I’ve felt quite at ease with the word "feminist" but did not understand why so many Black women distanced themselves from such a simple phrase. I now understand that “feminist” and feminism hides the truth of its history under the guise of “sisterhood.” I understand now that the word has so often ignored people like me. People like my grandmother, who never read bell hooks but lived her life fighting for dignity. Collins gets that. She says, "Using the term 'Black feminism' disrupts the racism inherent in presenting feminism as a for-whites-only ideology" (13). That disruption is necessary. But still, the word doesn’t always fit. It’s like trying to wear shoes made for someone else’s journey. Womanism, on the other hand, feels like jazz—it riffs, it contradicts, and it always returns home. That’s why Walker’s poem resonates so deeply with me. When she says she won’t vote for the lesser of two evils, it’s not cynicism. It’s clarity. It’s a refusal to betray the generations who preserved and continue to persist and resist today.

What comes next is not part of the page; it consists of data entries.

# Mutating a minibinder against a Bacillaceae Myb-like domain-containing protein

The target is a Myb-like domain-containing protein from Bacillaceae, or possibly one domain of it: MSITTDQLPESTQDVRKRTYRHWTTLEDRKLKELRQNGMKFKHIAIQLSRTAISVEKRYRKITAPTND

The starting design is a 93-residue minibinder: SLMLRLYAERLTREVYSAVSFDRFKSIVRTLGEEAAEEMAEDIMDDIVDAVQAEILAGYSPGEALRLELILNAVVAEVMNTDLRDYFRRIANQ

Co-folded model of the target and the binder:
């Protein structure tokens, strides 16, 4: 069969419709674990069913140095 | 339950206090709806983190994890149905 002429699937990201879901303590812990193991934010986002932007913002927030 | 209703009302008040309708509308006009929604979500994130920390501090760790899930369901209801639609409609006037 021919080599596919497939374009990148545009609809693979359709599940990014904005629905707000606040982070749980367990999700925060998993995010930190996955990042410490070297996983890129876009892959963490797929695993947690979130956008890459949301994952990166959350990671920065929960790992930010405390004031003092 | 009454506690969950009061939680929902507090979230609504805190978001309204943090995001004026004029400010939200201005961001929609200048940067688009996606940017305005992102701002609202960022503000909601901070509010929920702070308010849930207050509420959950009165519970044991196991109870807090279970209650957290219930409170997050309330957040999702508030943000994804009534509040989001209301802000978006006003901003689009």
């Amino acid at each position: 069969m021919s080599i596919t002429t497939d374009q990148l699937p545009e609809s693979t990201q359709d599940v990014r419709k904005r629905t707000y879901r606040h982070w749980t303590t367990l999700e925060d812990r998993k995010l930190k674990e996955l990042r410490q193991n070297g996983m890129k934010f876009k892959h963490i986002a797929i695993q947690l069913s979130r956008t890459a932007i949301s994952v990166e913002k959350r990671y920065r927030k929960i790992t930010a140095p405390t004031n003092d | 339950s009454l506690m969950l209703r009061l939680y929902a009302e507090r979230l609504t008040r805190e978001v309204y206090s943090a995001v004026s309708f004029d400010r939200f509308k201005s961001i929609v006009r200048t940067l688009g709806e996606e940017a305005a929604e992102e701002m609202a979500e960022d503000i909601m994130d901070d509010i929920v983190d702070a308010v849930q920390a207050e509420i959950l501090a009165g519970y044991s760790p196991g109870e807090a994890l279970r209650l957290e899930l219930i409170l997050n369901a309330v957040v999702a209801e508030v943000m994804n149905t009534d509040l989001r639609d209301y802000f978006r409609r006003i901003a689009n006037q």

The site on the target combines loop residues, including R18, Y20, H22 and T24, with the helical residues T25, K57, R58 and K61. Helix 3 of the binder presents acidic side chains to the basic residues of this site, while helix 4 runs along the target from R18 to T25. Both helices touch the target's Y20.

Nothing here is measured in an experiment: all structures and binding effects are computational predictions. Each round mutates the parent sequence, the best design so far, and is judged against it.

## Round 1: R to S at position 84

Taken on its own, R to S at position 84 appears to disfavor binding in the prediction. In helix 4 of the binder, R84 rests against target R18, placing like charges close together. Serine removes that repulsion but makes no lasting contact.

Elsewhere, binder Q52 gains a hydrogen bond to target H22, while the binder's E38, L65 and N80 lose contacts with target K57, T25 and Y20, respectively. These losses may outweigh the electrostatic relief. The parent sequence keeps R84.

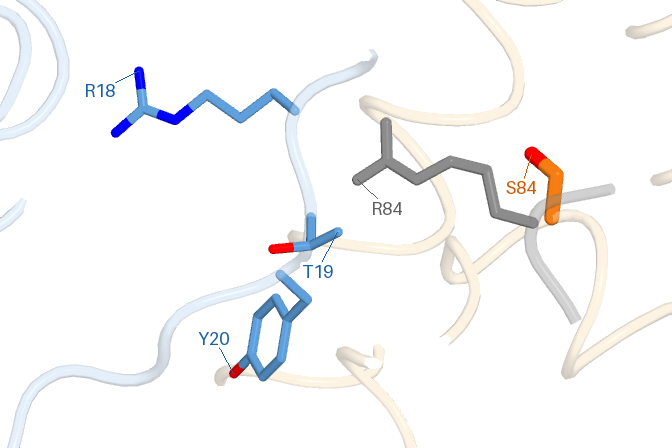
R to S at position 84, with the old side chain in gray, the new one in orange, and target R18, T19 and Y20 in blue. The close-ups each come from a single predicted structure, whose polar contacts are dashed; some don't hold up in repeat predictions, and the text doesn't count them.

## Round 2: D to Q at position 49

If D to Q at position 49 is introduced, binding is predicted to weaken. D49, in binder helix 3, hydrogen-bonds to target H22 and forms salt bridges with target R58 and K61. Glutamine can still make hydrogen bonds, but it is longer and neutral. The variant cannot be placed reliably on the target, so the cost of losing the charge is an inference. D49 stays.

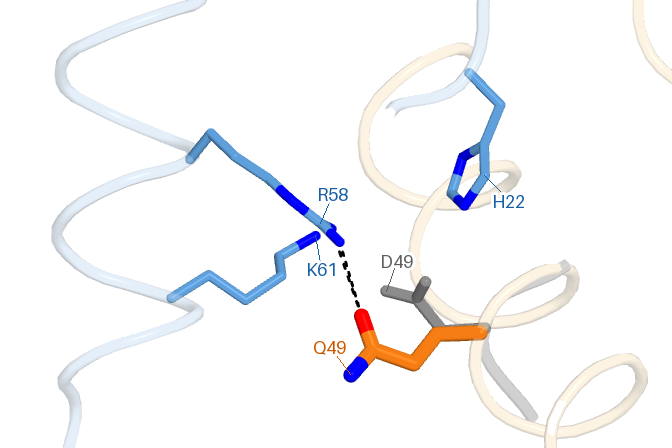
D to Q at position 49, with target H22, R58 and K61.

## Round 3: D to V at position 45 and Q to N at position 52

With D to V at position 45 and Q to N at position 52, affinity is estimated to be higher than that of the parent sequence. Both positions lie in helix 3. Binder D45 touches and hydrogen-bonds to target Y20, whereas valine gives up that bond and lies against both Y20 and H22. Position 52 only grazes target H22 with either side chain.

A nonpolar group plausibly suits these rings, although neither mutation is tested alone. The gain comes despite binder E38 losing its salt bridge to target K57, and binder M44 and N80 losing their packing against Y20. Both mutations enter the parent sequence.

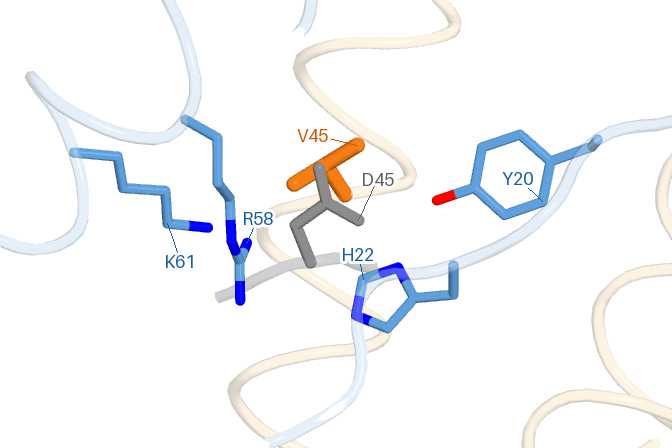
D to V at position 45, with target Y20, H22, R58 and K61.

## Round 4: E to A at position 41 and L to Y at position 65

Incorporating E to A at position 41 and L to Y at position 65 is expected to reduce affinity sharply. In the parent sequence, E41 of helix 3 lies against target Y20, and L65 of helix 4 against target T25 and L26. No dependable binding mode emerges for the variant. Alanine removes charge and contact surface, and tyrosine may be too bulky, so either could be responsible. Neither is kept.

Walker builds a vision that is both spiritual and political. She gathers a circle of women warriors—Tubman, Davis, Wangari Maathai—and sets them at the helm of Earth’s failing ship. But she’s not romanticizing. She’s re-centering. She’s reminding us that power rooted in care, in the lessons of the land and the body, is not weakness—it’s the only way forward. Collins echoes this when she says Black feminist thought must stay accountable to Black women, rooted in our lived experiences. Collins emphasizes that Walker herself suggests that “Black women’s concrete history fosters a womanist worldview accessible primarily and perhaps exclusively to Black women” (10). That means it can’t be sanitized or made comfortable for mainstream consumption.

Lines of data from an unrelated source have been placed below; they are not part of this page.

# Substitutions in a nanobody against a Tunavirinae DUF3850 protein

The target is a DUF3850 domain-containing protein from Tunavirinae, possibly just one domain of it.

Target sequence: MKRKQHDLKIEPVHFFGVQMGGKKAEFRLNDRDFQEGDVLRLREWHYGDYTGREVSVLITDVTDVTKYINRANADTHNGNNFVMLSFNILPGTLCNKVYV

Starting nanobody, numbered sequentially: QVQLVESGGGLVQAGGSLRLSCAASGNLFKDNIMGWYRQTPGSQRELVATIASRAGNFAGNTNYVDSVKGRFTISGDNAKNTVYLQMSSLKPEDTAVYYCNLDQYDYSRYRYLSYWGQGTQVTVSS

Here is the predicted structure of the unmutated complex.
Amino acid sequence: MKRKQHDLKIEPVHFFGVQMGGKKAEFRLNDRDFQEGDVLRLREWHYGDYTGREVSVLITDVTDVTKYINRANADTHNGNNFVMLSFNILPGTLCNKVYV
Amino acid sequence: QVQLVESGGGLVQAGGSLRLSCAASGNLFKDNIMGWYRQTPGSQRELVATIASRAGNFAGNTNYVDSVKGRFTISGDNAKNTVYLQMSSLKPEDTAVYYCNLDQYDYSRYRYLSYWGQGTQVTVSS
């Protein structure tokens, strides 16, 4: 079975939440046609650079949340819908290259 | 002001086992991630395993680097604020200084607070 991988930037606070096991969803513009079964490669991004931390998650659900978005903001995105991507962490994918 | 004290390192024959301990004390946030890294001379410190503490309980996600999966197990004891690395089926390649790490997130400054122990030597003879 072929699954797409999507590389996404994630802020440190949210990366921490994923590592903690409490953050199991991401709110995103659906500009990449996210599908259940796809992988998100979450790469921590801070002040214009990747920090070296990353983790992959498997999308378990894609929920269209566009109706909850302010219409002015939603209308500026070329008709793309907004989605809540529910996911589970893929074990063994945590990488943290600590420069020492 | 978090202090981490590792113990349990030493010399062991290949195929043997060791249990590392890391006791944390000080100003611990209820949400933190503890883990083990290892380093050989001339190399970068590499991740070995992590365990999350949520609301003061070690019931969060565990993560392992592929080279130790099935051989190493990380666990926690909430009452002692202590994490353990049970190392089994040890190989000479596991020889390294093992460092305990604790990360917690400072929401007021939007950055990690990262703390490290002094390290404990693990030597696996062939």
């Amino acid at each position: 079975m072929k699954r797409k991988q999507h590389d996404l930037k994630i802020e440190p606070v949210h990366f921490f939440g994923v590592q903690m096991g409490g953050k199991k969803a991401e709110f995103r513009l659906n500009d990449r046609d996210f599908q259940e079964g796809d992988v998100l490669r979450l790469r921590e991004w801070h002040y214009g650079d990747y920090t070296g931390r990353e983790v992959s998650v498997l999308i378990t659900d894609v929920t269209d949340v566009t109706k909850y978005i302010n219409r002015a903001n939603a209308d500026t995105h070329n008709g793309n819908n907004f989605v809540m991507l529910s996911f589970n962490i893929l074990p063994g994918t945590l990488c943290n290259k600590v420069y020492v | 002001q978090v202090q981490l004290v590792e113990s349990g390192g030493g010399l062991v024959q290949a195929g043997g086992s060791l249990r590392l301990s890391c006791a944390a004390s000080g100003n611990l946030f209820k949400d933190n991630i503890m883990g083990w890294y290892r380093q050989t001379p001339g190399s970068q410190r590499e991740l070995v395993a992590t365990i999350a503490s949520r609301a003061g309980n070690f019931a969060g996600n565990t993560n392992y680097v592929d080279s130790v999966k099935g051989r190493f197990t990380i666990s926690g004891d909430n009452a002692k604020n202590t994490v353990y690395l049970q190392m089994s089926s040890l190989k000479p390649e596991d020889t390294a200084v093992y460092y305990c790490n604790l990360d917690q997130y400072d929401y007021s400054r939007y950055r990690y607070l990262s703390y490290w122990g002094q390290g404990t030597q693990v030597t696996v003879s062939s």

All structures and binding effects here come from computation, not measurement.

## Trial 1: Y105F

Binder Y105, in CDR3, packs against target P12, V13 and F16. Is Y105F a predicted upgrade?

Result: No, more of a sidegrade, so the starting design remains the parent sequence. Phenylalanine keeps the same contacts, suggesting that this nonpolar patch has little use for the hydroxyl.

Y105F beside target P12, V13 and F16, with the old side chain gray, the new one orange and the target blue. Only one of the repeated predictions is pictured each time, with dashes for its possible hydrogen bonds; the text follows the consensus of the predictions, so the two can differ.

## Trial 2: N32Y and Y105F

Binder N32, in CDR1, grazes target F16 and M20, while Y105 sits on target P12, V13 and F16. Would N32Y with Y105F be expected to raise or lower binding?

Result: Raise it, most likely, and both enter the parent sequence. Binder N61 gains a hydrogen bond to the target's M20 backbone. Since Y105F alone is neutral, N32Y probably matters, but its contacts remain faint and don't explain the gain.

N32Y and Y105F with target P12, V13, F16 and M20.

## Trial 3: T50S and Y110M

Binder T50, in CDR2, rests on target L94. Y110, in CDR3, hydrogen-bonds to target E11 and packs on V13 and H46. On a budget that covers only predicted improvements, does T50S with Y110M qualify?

Still, it’s complicated. Walker’s poem sometimes edges into essentialism, making womanhood sound like a fixed identity. And I’ve wrestled with that, because the communities I love include folks across the gender spectrum. Collins doesn’t shy away from that tension. She acknowledges that womanism has its critiques, especially around queerness. “The relative silence of womanists on this dimension of womanism,” she writes, “speaks to Black women's continued ambivalence in dealing with the links between race, gender and sexuality, in this case, the ‘taboo’ sexuality of lesbianism” (12). Even in our liberatory spaces, silence can be loud. But I also believe that womanism—at its best—is a starting point, not a box. She also says that Black feminism and womanism are not finished products—they’re living practices. We don’t need perfect labels. We need the freedom to name ourselves and the responsibility to live those names out loud.
And honestly, in a world where aesthetics replace action, naming still matters. But action matters more. As Walker says, "Democratic womanism... a system of governance we can dream and imagine and build together." That’s not just a lyric—it’s an invitation. One we don’t need permission to accept.
So whether we call ourselves womanists, Black feminists, or something new we haven’t dreamed up yet, the point isn’t the name. It’s the work. The work of imagining systems where care isn’t a luxury, but a foundation. Where leadership looks like feeding your neighbor, planting a garden, or telling the truth even when your voice shakes. Collins and Walker are both saying the same thing: Don’t get distracted by semantics. Get clear about your vision and act.
Works Cited
Collins, Patricia Hill. "What's in a Name? Womanism, Black Feminism, and Beyond." The Black Scholar, vol. 26, no. 1, Winter/Spring 1996, pp. 9–17. ProQuest Research Library.